Greenslade and his team have produced an exemplary archaeological monograph, lucidly written and clearly structured. The publishers at Oxbow are also to be congratulated for an attractive book with generous provision of glossy illustrations at a reasonable price tag. The diverse materials uncovered during the excavations will no doubt ensure a wide scholarly audience. Specialists will understandably be tempted to mine the text for those passages pertinent to their own research, be that Roman centuriation or Byzantine sigillography. But there is much to be gained from reading the volume as a coherent, diachronic whole. The Vrina Plain excavations invite reflection on material culture and place, made and remade by successive generations.
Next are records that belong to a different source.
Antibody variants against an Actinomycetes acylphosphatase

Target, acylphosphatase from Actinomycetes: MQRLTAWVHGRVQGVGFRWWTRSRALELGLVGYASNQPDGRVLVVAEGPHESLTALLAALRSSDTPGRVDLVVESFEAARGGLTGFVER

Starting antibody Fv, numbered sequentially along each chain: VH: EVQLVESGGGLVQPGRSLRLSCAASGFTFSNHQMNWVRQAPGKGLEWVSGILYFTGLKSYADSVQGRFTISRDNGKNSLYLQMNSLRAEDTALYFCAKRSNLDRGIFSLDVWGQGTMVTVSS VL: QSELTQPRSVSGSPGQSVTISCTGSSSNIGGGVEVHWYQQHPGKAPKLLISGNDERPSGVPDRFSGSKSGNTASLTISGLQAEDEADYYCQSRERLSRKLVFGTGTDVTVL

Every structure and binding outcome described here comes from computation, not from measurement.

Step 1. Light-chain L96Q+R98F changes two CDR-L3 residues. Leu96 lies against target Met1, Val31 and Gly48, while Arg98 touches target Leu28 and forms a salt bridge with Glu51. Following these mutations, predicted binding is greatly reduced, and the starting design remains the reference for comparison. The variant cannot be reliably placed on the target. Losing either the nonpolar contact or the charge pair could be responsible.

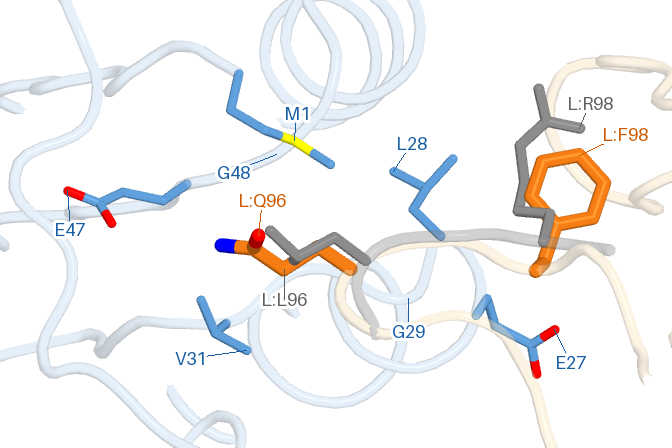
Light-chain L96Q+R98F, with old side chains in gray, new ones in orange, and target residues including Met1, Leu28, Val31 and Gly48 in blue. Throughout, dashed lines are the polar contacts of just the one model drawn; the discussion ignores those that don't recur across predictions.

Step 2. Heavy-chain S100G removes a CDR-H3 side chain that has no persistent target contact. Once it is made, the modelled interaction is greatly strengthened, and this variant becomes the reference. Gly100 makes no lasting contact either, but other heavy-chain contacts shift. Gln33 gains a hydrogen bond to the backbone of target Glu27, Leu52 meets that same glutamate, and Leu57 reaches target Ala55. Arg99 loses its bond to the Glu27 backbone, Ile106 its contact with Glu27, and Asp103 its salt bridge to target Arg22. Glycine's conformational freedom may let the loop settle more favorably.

All archaeologists know that material culture rarely accumulates in discrete horizontal laminations. An artifactual environment will always be a messy coincidence of features ancient and recent. This is made very clear in figure 7.144 of this volume, showing a grave made in the ruins of the basilica in the thirteenth century. The grave cuts a sixth-century mosaic floor to reveal the truncated foundations of a third-century wall; the skeleton is not oriented to the rising sun but is instead aligned to contours established over the landscape during centuriation carried out by the surveyors of the Augustan colony. The allotments of the centuriation were determined in relation to a road running the length of the Vrina Plain, which is likely prehistoric in origin. The material past always makes itself legible—unfinished and inviting intervention. How we chose to intervene is a political question for the present, whether we are medieval mourners or modern archaeologists.



Notes:


1.   Bowden, W. and Hodges, R. (eds.), Butrint 3: Excavations at the Triconch Palace (Oxford: Oxbow, 2011).
2.   Greenslade, S. (ed.), Butrint 6: Excavations on the Vrina Plain, Volume 2: The Finds (Oxford: Oxbow, 2019).
3.   Reynolds. P. Butrint 6: Excavations on the Vrina Plain, Volume 3: The Roman and Late Antique Pottery from the Vrina Plain Excavations (Oxford: Oxbow, 2019).
4.   Editions of these seals have been published by Pagona Papadopoulou: "Five Lead Seals from Byzantine Butrint (Albania)" Studies in Byzantine Sigillography 11 (2012), 125-134.
5.   Bescoby, D. J. "Detecting Roman land boundaries in aerial photographs using Radon transforms" Journal of Archaeological Science 33 (2007), 735-43.
6.   Greenslade, S. and Hodges, R., "The aristocratic oikos on the Vrina Plain, Butrint c. AD 830–1200" Byzantine and Modern Greek Studies 37 (2013), 1-19.